Astronauts have been going to space since 1961, but they still don’t have a refrigerator to use for keeping food cold on long missions to the moon or Mars.

Through experiments conducted in microgravity, a team of engineers from Purdue University, Air Squared Inc., and Whirlpool Corp. has shown that a prototype they developed could potentially overcome the challenges of getting a traditional fridge to work in space just as well as it does on Earth.

The canned and dried food that astronauts currently eat during missions has a shelf life of only about three years. The team’s project, funded by NASA’s Small Business Innovation Research (SBIR) program, aims to give astronauts a supply of food that could last five to six years.

The team recently ran three experiments to test various aspects of the fridge design onboard a specially designed plane that flew in microgravity 30 times – for 20-second intervals – during each of four flights. The plane, Zero Gravity Corporation’s (ZERO-G) unique weightless research lab, is the only testing space of its kind in the United States. (See a video of the in-flight experiments.)

Data analyzed so far from the experiments on the flights, supported by NASA’s Flight Opportunities program, indicate two big successes of the team’s prototype. First, the prototype can operate just as well in microgravity as it does on the ground. Second, the team determined that the prototype was no more likely to flood in microgravity than in normal gravity. Liquid flooding could damage a fridge.

Even though fridge experiments have been conducted in space before, they either didn’t work very well or eventually broke down. In practice, the fridge design would cool food through a vapor-compression cycle, similar to the process that a typical fridge uses on Earth, but without the need for oil.
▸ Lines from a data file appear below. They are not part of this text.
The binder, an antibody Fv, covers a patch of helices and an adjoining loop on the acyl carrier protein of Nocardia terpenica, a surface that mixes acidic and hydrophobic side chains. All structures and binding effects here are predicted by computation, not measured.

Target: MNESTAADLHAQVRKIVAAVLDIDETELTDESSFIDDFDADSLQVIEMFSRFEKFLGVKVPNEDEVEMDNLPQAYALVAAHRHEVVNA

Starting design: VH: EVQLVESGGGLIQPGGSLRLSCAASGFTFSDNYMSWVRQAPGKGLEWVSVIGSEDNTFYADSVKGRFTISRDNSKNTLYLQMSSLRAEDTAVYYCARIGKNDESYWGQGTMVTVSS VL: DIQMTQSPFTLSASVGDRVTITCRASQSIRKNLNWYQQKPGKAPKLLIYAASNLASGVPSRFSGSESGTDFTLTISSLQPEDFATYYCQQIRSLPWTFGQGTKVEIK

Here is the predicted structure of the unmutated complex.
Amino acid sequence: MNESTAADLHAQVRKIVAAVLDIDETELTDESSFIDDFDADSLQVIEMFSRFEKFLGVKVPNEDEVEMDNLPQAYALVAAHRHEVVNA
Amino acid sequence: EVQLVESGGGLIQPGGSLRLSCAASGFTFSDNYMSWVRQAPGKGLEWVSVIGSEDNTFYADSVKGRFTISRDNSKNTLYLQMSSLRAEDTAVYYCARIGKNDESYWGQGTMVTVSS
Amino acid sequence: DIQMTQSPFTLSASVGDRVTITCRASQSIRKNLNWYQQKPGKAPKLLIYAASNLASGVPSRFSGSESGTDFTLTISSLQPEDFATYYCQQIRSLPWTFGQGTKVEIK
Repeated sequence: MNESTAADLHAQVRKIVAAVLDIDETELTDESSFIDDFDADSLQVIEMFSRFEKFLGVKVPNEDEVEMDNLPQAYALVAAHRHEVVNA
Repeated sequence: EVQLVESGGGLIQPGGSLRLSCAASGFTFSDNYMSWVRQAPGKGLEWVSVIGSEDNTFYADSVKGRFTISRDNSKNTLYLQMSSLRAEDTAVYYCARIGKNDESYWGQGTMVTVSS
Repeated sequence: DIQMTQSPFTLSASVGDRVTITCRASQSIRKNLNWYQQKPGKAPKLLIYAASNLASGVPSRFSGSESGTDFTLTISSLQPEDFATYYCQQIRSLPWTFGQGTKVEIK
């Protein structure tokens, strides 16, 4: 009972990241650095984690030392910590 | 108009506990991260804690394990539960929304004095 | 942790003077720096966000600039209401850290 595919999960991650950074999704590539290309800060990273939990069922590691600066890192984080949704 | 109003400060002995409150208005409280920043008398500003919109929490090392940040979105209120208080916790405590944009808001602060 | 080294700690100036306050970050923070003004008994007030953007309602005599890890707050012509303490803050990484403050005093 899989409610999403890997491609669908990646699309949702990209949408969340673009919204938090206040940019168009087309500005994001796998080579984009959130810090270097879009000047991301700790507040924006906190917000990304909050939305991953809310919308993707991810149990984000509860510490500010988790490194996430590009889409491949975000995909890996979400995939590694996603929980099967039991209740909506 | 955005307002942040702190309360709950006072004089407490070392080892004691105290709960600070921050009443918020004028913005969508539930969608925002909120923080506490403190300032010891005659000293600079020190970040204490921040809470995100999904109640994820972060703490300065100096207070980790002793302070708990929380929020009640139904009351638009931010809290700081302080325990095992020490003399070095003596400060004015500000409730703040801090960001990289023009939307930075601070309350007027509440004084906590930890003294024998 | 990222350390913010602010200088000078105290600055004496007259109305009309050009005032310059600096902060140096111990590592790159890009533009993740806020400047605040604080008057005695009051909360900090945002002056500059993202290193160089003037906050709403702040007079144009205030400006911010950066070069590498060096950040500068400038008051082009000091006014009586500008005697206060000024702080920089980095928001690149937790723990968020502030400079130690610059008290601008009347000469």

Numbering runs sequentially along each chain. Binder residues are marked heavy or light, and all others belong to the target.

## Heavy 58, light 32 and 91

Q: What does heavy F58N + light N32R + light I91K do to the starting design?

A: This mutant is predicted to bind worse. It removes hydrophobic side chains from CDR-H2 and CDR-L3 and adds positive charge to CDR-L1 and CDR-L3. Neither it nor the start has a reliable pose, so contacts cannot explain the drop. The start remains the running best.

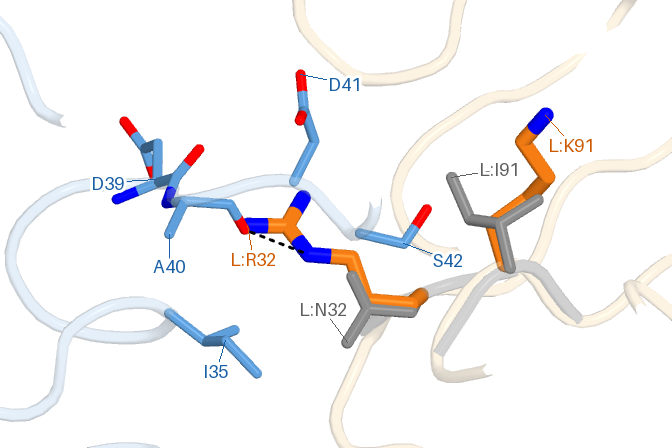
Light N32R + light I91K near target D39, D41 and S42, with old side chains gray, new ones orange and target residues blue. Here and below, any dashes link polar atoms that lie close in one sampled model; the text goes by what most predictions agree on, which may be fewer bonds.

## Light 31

Having an oil-free vapor-compression cycle removes concerns about oil not flowing where it should in zero gravity.

The team’s prototype is about the size of a microwave, ideal for potentially fitting into the International Space Station’s rack systems, EXPRESS Racks, that store research experiment payloads. Air Squared built the prototype and the oil-free compressor inside, which acts as the heart of the fridge.

The team’s experiments aimed to test a common hypothesis that pushing refrigerant liquid through a vapor-compression cycle at a higher velocity would reduce the effects of gravity on the fridge’s performance. A detailed analysis of the data will show whether the constraint of these high-flow velocities and the large pressure drop they create can be removed, which could improve the fridge’s performance by saving energy.